Citation: Please cite this article as: Mattelat N, Uebelacker R, Seppelt PC, Leistner D, Zeiher AM, Mas-Peiro S. Geriatric nutritional risk index associated to long-term prognosis and length of hospitalization in the contemporary transcatheter aortic valve replacement era. J Geriatr Cardiol 2026; 23(4): 235−245. DOI: 10.26599/1671-5411.2026.04.005.

Geriatric nutritional risk index associated to long-term prognosis and length of hospitalization in the contemporary transcatheter aortic valve replacement era

  • BACKGROUND  Malnutrition is a common comorbidity in elderly patients with severe aortic valve stenosis undergoing transcatheter aortic valve replacement (TAVR). The geriatric nutritional risk index (GNRI), a validated and easy-to-use tool, has been previously associated with short/mid-term outcomes in such patients. This study aimed to confirm this association in the long-term in the contemporary TAVR era using new-generation devices and to evaluate its impact on length of hospitalization.
    METHODS  A total of 1090 consecutive patients aged ≥ 65 years undergoing TAVR between October 2015 and December 2021 at a single tertiary center were included. Patients were stratified into two groups based on baseline GNRI: the GNRI > 98 (low-risk) group and the GNRI ≤ 98 (moderate-to-high risk) group. The primary endpoint was all-cause mortality. Secondary endpoints included total length of hospitalization and length of intensive care unit stay. Kaplan-Meier curves and Cox regression models were used to assess survival differences and potential independent predictors.
    RESULTS  Patients with GNRI ≤ 98 had significantly higher cumulative mortality rates at all evaluated time points compared to patients with GNRI > 98 (30-day: 6.9% vs. 2.7%, 1-year: 39.1% vs. 11.4%, 5-year: 67.3% vs. 53.2%, all P < 0.05). A multivariable Cox regression analysis showed that GNRI was an independent predictor of long-term mortality (up to five years) after adjusting for clinical, echocardiographic and laboratory parameters (HR = 0.94, 95% CI: 0.92-0.96, P < 0.001), with an increasing effect over time. The impact of GNRI on clinical outcomes was observed in patients in all three EuroSCORE II categories (low risk, intermediate risk, and high risk). Total hospitalization and intensive care unit stays were longer in patients with GNRI ≤ 98 8 (6-13) days vs. 7 (5-9) days, P < 0.001 and 3 (2-5) days vs. 2 (2-4) days, P < 0.001, respectively.
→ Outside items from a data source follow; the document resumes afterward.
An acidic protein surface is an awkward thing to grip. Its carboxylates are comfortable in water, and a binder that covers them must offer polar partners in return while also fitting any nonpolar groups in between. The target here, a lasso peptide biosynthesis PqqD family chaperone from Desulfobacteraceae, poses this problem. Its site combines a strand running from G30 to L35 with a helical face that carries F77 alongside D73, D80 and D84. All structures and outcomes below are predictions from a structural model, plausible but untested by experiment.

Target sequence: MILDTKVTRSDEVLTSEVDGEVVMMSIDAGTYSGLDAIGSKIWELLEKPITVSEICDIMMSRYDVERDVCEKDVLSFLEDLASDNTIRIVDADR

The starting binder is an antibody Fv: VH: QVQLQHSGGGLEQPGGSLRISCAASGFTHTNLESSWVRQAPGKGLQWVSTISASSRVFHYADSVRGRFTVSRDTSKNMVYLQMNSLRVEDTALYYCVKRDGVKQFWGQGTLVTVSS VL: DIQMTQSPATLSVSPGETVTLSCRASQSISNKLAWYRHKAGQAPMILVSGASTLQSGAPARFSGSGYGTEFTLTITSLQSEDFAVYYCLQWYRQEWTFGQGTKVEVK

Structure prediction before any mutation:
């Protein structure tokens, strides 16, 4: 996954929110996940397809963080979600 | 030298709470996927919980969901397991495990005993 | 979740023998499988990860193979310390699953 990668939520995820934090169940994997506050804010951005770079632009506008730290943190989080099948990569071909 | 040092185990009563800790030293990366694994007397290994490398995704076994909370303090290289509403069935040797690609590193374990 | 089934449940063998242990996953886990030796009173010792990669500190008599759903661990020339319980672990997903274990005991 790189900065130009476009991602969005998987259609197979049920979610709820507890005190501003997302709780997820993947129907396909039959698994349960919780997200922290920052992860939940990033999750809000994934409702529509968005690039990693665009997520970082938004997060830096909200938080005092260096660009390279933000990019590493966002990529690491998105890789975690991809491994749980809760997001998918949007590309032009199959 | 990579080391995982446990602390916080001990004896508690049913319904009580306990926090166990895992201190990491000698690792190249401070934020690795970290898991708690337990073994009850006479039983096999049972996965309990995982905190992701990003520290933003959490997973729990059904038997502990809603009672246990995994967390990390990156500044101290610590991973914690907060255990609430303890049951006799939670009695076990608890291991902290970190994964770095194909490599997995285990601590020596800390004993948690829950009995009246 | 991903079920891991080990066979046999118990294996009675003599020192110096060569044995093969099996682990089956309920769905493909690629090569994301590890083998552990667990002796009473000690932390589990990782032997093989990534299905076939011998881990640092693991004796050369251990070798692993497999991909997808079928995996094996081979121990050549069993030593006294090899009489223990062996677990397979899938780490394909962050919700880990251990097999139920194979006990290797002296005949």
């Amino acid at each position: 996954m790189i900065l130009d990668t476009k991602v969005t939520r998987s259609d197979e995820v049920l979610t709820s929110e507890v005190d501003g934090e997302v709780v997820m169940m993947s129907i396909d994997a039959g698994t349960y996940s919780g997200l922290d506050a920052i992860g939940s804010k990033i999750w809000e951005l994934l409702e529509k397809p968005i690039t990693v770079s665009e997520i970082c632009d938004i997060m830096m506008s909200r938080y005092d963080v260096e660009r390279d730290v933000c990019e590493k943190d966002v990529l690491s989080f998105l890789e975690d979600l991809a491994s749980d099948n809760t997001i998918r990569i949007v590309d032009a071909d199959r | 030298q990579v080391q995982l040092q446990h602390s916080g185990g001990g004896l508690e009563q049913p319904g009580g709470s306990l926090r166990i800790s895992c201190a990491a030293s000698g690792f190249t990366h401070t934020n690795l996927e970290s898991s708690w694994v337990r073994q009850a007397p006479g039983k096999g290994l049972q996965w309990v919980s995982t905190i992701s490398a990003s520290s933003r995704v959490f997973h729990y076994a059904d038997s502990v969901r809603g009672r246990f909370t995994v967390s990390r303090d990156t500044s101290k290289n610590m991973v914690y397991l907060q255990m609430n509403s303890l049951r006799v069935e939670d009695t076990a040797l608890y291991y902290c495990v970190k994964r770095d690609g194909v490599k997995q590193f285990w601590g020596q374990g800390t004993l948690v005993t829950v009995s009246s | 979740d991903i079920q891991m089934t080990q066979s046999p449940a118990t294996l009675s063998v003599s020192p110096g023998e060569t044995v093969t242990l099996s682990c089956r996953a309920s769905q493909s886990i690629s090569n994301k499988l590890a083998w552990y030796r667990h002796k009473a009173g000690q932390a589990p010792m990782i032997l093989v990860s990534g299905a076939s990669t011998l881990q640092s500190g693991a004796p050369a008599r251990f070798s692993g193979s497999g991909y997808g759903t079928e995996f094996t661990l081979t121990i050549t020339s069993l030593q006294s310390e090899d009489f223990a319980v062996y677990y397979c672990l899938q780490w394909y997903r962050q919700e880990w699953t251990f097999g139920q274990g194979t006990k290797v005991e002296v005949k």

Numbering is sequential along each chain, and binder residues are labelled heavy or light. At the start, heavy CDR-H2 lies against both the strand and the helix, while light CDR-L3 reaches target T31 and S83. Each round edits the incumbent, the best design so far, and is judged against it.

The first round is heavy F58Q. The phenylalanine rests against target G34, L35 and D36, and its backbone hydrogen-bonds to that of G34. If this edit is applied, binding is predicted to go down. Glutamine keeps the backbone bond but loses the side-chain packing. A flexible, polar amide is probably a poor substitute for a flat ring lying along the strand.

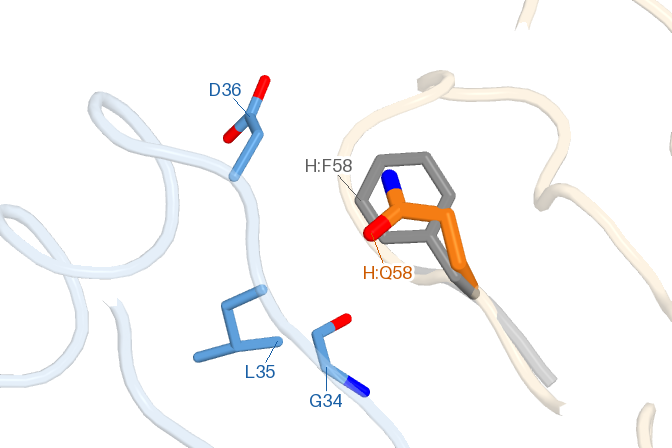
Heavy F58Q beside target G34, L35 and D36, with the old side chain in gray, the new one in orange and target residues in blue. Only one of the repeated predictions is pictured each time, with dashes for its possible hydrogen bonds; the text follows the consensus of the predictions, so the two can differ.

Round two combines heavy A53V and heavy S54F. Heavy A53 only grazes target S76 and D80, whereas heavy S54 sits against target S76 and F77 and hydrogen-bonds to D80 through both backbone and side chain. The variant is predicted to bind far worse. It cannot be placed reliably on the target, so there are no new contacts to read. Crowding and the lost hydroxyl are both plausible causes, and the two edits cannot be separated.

    CONCLUSIONS  In this large European cohort, GNRI was confirmed to be an independent predictor for long-term mortality up to five years in the contemporary era of TAVR use with new-generation devices. Hospital stay was longer in patients with lower GNRI. This easy-to-use index could play a valuable role in the preprocedural assessment of patients undergoing TAVR and studies to explore the use of nutritional preprocedural optimization of patients with low GNRI values are warranted.